Industrial Applicability As described in detail above, the present invention synergistically enhances the melanin production inhibitory effect, is effective in preventing and improving pigmentation, spots, freckles, spots, etc. after tanning. A highly safe skin external preparation with significantly improved whitening effect was obtained.

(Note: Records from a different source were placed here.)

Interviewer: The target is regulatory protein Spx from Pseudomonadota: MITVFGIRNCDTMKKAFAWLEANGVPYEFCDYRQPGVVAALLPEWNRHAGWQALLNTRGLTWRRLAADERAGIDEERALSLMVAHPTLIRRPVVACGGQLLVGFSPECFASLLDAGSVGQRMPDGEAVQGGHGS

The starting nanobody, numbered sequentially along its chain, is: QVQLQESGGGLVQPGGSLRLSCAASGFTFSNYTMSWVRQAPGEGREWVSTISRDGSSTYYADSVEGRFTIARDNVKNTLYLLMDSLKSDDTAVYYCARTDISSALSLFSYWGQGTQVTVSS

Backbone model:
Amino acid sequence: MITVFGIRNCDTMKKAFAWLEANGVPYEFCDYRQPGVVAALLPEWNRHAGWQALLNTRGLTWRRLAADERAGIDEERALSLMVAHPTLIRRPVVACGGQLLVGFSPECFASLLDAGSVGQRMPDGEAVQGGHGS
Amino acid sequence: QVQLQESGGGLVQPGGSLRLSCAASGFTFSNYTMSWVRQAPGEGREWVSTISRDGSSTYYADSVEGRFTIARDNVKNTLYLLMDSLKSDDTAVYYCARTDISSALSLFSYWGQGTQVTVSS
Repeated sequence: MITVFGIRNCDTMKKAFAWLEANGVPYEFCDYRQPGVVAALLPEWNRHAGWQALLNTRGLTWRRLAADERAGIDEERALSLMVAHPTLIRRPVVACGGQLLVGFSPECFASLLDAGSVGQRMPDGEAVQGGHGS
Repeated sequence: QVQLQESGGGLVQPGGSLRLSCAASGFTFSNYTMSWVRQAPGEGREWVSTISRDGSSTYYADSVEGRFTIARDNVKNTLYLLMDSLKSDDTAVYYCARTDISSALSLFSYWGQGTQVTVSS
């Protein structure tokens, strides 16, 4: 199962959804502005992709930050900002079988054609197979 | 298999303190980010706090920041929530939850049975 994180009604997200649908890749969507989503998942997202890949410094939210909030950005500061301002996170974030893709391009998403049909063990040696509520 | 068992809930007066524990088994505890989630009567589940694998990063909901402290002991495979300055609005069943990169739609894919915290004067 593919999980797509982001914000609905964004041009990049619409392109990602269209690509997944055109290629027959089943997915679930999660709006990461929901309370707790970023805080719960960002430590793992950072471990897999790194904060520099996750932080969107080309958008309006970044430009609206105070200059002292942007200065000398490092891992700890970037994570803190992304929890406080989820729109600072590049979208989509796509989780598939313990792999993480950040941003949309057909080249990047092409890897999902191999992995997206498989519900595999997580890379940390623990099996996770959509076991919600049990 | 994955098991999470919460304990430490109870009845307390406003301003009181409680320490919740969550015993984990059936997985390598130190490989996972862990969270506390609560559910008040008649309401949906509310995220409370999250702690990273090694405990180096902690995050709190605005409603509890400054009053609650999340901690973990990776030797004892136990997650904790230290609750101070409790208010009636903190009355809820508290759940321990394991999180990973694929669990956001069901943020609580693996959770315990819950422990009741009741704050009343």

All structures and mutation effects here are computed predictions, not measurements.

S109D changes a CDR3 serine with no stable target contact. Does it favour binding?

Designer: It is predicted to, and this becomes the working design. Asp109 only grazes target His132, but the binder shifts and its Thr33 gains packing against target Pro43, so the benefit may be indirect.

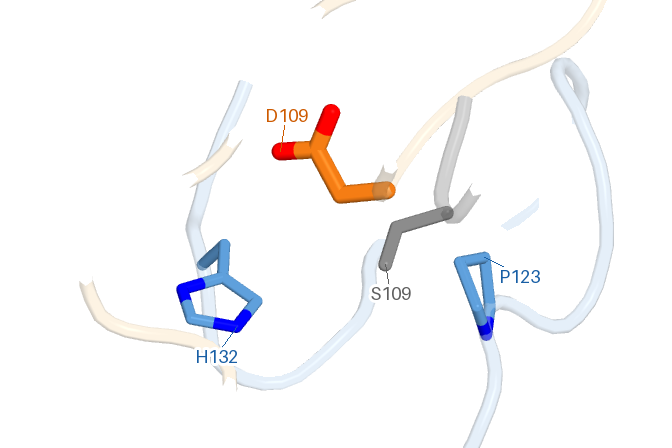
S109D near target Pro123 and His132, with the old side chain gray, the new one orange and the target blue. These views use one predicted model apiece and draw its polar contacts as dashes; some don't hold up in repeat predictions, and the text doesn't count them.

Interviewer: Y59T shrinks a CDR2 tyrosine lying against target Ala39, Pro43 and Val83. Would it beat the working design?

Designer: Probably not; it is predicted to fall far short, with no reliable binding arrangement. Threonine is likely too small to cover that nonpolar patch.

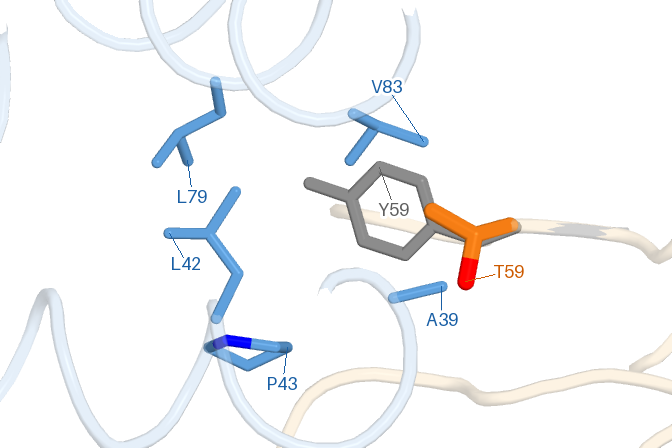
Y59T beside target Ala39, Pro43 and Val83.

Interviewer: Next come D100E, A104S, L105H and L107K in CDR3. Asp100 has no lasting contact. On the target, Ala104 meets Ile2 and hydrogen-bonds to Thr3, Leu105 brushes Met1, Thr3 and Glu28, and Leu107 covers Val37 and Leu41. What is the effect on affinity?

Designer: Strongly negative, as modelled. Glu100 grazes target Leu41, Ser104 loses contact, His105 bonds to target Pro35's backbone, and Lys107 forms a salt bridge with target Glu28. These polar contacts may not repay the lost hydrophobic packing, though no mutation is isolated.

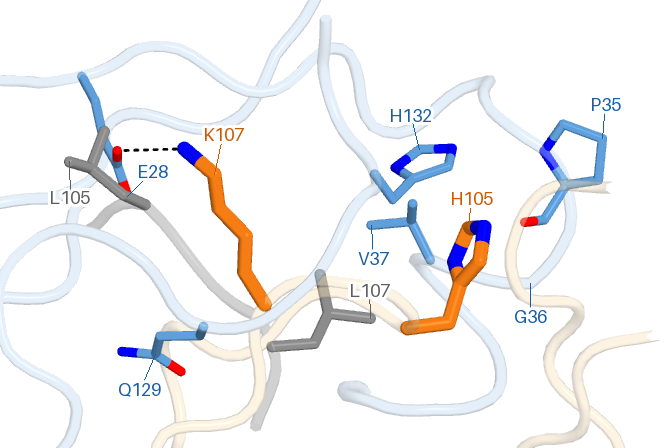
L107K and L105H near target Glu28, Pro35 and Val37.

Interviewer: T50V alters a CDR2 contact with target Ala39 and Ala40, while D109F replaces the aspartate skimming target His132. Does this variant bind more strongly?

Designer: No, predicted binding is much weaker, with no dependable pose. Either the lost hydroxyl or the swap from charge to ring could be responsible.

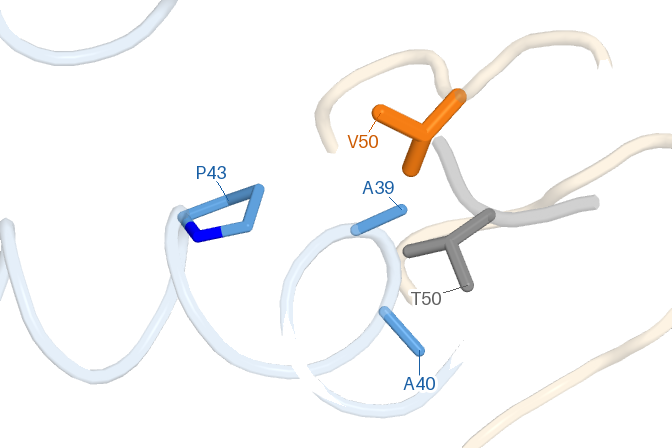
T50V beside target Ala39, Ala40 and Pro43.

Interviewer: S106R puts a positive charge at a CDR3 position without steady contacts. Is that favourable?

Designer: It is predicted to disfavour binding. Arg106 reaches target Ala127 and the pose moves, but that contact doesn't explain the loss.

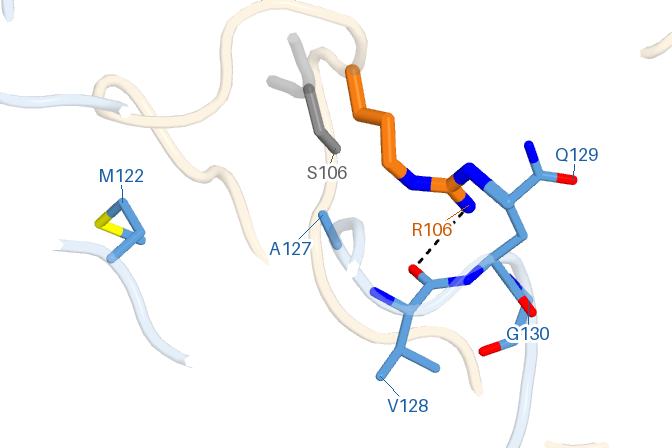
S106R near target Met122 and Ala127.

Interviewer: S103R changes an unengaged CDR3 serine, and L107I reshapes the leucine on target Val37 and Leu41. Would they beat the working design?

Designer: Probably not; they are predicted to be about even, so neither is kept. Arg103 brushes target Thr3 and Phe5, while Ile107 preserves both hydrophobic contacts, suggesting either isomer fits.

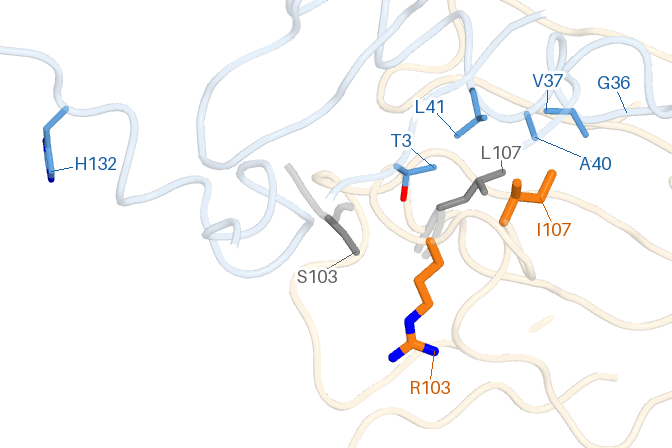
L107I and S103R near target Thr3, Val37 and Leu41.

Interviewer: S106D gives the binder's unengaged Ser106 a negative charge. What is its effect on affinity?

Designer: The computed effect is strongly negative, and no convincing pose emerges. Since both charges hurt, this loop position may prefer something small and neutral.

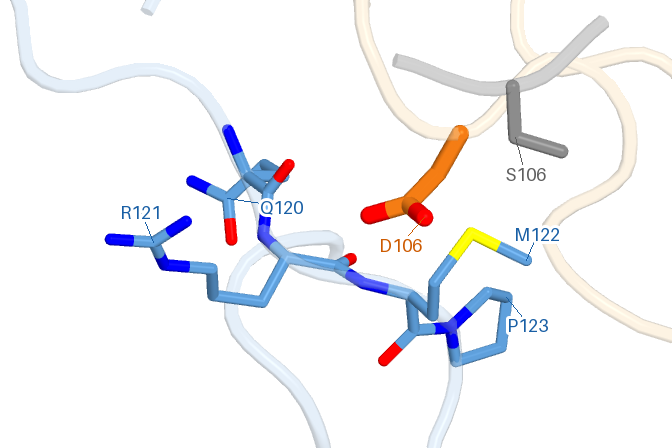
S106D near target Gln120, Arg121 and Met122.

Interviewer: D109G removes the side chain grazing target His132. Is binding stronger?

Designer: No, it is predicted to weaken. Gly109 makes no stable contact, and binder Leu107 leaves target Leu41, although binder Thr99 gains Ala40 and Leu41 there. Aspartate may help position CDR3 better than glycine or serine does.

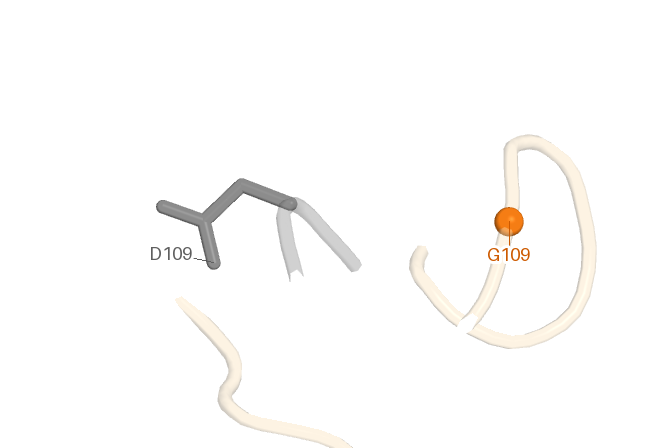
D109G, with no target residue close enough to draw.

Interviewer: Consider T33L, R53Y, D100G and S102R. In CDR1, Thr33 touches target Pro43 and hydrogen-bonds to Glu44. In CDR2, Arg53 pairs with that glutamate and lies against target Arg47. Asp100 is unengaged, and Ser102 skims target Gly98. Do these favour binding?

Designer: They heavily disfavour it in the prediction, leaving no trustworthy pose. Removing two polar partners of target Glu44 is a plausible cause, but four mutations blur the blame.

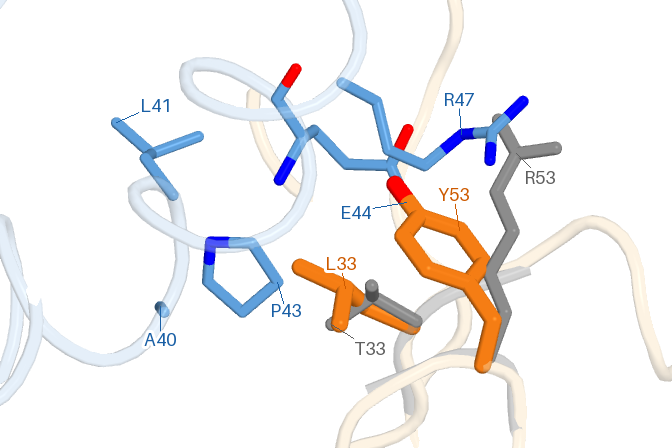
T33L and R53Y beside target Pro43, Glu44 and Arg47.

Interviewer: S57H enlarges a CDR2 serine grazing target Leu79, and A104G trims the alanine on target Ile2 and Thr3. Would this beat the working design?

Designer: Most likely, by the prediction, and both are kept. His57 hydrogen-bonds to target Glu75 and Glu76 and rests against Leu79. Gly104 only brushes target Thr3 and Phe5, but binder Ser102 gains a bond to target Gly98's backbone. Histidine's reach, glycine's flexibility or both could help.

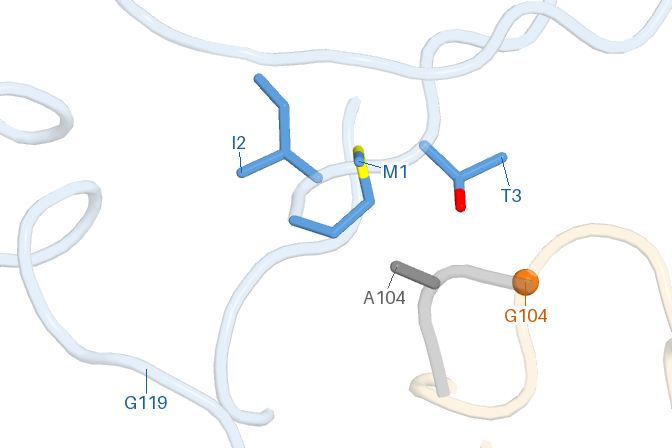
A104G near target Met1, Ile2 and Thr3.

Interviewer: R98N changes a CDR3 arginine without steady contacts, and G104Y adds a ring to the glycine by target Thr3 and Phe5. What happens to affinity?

Continued on the front page (51) Int.Cl. ⁷ Identification symbol FI Theme coat II (reference) A61K 7/50 A61K 7/50 31/05 31/05 31/122 31/122 31/19 31/19 31/194 31 / 194 31/198 31/198 31/375 31/375 31/7008 31/7008 31/716 31/716 35/50 35/50 35/78 35/78 CT 35/80 35/80 Z A61P 17 / 16 A61P 17/16 F-term (reference) 4C083 AA032 AA071 AA072 AA082 AA111 AB032 AB232 AB242 AB432 AC012 AC022 AC072 AC102 AC122 AC182 AC242 AC301 AC302 AC352 AC402 AC422 AC442 AC482 AC542 AC782 AC792 AD092 AD112 AD2AD1 AD642 AD662 CC04 CC05 CC07 CC12 CC23 EE16 4C086 AA01 BA18 EA02 EA20 MA03 MA28 NA14 ZA89 4C087 AA01 BB58 MA02 NA14 ZA89 4C088 AB12 AB26 AB29 AB34 AB38 AB44 AB45 AB58 AB60 AB66 BA08 MA05 MA07 MA28 NA14 ZA89 MA28 NA14 ZA89 MAC

Claims (2)

[Claims] 1. L-ascorbic acid and its salts or derivatives thereof, hinokitiol and its derivatives, 2-hydroxycarboxylic acid and its salts or its derivatives, hydroquinone and its derivatives, cysteine and its derivatives, excluding ascorbic acid glycosides, An external preparation for skin containing glycogen and one or more selected from glucosamine and its derivatives, azelaic acid and its derivatives, placental extracts, and plant / alga extracts having melanin production inhibitory activity, and glycogen. 2. A plant / algae extract having a melanin production inhibitory action, wherein said extract is of the genus Mansacea, Saxifraga, Zinko, Camellia, Aesculus, Polygonum, Acacia genus,
Genus Genus, Artemisia, Yarrow, Yarrow, Genus Periwinkle, Rhododendron, Hypericum, Genus Ilex, Genus Rosa, Genus Gampi, Mitsumata, Button Genus, Genus Genus, Mulberry, Genju, Genus Genus, Genus Selected from the group consisting of the plants of the genus Urashi and the extracts from algae of the genus Spiraeus, Coralum, Phytopathus, Aphididaceae, Hijiki, Sozo, Fushitsunagi, Ichihige, Darus, Hondawara and Ishimozuku One or two or more
The external preparation for skin according to claim 1.